BEGIN Material provided

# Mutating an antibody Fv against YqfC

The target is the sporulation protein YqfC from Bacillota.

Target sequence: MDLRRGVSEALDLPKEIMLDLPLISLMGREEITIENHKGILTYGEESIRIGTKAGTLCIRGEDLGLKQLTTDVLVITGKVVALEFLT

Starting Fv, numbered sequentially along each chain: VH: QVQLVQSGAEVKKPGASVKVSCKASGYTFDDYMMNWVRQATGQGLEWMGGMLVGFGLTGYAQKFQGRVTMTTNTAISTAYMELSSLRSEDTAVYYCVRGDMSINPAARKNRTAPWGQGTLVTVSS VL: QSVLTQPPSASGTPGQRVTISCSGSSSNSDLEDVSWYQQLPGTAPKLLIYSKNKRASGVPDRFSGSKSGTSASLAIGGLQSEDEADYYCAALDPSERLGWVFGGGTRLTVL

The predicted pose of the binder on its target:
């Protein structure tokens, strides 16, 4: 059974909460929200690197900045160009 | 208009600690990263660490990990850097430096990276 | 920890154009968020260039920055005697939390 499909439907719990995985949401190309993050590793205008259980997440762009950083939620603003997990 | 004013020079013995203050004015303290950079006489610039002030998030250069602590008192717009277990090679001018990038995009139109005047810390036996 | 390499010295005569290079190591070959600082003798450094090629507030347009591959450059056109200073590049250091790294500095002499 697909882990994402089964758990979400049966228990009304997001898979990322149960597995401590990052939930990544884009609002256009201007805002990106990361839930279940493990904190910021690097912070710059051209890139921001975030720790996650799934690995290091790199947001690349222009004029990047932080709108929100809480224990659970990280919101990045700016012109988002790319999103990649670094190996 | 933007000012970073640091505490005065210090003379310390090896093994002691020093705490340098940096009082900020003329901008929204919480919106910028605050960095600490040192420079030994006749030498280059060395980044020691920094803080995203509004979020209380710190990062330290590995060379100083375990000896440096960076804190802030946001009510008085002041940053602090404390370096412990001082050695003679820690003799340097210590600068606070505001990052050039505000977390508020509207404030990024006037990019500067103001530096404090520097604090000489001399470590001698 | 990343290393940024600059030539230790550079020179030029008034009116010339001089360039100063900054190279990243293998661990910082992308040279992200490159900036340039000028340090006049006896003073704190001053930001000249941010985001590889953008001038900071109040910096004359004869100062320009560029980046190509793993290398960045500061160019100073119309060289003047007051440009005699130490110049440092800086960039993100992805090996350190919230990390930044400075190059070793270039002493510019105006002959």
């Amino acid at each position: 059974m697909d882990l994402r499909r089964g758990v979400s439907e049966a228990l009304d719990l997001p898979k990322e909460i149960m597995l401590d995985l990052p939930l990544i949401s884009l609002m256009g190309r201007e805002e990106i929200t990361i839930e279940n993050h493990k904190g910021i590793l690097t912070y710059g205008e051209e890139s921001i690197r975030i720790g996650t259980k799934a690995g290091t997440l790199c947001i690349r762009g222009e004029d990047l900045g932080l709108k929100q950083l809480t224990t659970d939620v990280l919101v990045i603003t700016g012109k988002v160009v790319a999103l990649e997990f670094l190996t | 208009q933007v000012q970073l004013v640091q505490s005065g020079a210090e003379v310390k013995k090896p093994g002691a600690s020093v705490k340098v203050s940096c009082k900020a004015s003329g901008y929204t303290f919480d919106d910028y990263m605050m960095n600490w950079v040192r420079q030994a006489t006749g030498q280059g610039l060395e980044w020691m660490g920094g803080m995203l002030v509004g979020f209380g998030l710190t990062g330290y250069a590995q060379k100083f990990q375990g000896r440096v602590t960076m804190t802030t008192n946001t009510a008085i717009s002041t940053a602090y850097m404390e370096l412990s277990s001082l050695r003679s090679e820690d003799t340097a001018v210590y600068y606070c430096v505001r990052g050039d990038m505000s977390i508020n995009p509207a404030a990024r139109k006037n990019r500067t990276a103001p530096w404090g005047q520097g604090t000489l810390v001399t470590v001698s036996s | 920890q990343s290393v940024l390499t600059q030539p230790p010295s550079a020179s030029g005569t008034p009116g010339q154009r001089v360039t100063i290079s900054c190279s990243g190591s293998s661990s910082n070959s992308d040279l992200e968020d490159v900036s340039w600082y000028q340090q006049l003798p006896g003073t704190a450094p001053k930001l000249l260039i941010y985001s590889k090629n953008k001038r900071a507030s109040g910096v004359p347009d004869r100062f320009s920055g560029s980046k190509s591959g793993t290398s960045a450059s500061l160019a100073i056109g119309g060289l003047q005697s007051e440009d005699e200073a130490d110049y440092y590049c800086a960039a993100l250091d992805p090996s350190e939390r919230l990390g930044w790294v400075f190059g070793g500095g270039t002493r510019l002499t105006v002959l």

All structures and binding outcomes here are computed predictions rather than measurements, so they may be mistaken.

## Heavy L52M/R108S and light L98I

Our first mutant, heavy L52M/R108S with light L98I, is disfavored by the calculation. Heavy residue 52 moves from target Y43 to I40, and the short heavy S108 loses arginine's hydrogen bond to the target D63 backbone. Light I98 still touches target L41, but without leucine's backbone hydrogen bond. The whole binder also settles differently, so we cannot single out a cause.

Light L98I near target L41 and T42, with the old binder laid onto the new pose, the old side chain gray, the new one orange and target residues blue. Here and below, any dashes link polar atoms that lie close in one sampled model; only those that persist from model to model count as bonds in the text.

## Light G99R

END Material provided
BEGIN Material provided

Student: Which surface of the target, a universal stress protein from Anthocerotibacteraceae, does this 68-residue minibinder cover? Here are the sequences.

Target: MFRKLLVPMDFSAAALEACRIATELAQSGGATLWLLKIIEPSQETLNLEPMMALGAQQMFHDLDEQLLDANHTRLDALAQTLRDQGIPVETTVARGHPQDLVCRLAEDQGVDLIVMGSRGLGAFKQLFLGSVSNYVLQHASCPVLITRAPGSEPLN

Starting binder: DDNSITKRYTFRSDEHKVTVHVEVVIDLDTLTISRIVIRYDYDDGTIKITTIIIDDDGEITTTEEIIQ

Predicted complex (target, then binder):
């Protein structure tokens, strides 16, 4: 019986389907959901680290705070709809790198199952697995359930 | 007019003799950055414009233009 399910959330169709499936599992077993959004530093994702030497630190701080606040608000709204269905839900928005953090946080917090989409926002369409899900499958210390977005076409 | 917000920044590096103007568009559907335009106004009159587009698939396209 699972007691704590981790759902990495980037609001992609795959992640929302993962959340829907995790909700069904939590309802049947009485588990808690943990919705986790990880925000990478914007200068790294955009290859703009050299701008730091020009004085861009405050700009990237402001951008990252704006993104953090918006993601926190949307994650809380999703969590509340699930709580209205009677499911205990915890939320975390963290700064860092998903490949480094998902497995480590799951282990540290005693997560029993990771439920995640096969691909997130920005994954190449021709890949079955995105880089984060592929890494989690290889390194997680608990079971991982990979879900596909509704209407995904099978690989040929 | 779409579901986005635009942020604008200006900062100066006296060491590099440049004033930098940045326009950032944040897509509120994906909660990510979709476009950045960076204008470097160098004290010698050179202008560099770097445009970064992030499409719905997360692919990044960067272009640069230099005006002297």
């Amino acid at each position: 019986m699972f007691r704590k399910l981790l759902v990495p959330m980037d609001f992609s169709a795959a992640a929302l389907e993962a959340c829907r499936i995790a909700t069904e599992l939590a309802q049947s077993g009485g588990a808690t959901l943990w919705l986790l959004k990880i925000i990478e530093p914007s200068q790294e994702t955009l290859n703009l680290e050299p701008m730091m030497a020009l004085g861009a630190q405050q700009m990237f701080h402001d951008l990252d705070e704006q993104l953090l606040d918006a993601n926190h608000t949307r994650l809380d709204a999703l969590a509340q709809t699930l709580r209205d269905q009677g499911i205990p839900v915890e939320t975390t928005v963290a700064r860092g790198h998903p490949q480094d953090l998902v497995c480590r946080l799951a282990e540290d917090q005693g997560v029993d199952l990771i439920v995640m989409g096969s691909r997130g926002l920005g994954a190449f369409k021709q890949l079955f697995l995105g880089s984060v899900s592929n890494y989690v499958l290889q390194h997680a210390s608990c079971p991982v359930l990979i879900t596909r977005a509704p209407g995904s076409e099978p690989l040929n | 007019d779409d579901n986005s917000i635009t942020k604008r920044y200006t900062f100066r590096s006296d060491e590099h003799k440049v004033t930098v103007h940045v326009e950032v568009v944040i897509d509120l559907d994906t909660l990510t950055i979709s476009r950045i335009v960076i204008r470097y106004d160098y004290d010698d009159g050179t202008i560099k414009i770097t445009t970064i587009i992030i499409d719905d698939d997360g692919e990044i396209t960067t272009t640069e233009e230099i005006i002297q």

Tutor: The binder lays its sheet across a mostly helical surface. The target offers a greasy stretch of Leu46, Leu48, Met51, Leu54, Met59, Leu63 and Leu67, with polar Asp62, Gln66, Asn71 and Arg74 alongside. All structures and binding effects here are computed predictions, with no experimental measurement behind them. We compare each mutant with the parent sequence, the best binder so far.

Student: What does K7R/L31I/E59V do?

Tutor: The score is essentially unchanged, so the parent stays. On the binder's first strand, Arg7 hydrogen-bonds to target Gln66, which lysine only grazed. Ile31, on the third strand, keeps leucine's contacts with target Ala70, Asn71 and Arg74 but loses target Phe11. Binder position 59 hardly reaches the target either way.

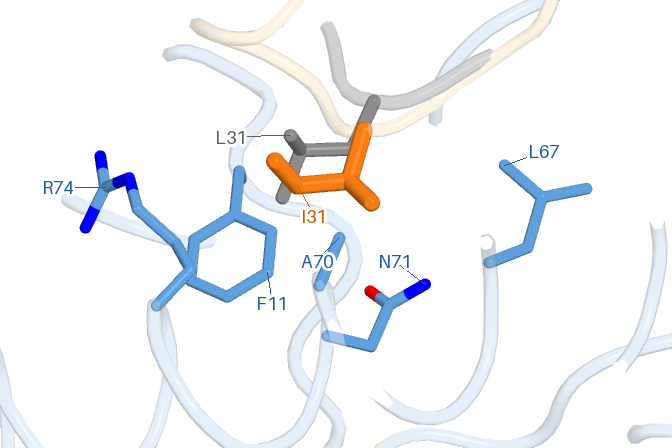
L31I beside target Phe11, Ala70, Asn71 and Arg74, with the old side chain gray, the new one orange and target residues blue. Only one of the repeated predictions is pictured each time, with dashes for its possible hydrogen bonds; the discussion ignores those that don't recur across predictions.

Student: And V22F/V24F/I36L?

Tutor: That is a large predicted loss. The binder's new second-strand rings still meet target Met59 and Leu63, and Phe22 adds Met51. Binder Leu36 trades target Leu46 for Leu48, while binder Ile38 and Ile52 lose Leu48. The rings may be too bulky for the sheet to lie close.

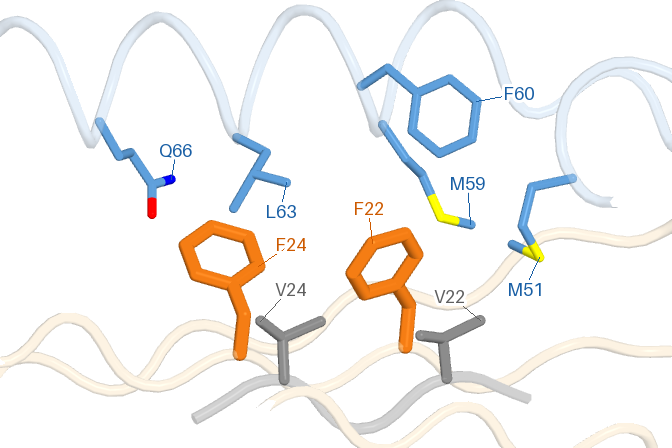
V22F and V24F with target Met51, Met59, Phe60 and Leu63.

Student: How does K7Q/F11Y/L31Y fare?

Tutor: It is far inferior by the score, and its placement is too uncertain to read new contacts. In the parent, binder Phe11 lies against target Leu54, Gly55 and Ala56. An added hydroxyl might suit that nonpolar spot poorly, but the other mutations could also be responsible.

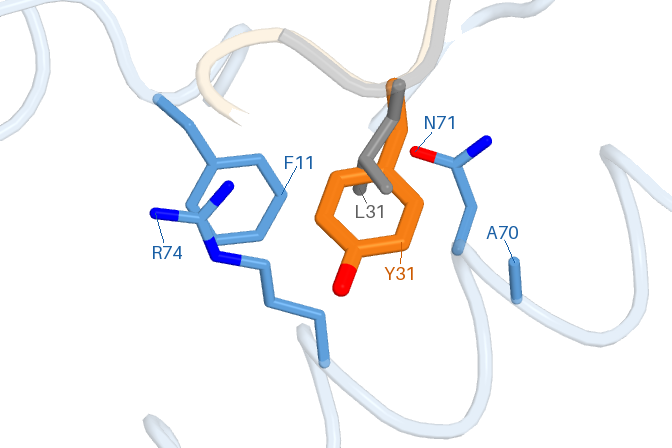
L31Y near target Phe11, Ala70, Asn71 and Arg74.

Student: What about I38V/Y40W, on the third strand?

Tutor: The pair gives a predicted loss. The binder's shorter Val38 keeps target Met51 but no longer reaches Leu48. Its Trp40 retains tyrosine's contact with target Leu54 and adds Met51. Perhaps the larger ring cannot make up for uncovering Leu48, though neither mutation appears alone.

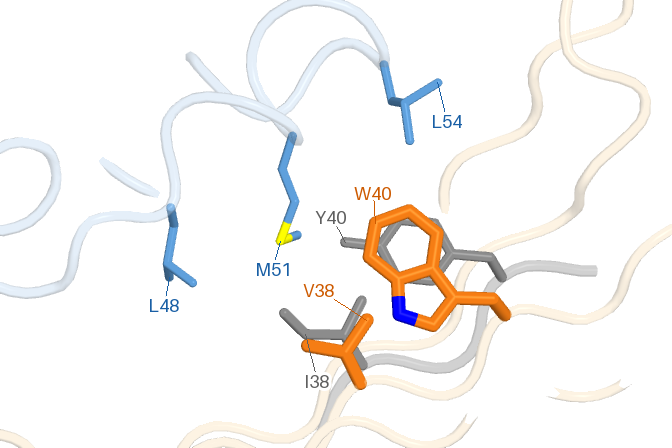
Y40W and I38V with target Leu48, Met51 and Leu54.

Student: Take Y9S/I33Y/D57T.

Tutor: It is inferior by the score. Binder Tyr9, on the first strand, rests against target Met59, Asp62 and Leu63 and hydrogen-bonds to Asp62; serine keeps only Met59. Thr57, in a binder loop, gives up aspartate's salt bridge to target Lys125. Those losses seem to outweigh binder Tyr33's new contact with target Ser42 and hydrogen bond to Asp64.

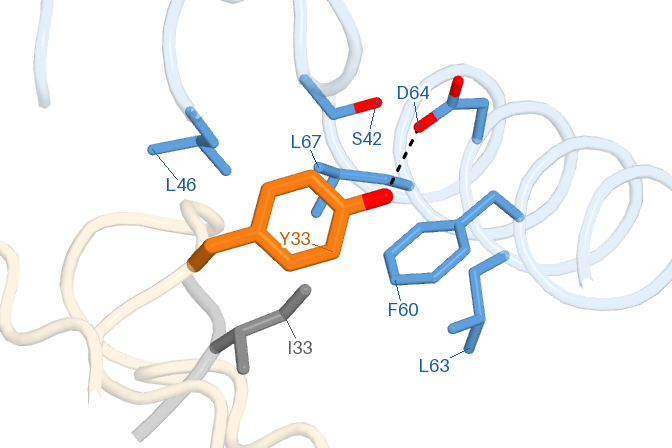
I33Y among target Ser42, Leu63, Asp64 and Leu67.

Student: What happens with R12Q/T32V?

END Material provided

» Exercise
Extract, without any images, the part of the material above that opens with the line containing "Tutor: It is inferior" and closes with the line containing "Student: What happens with R12Q/T32V?", both lines included.

» Answer area
Tutor: It is inferior by the score. Binder Tyr9, on the first strand, rests against target Met59, Asp62 and Leu63 and hydrogen-bonds to Asp62; serine keeps only Met59. Thr57, in a binder loop, gives up aspartate's salt bridge to target Lys125. Those losses seem to outweigh binder Tyr33's new contact with target Ser42 and hydrogen bond to Asp64.

I33Y among target Ser42, Leu63, Asp64 and Leu67.

Student: What happens with R12Q/T32V?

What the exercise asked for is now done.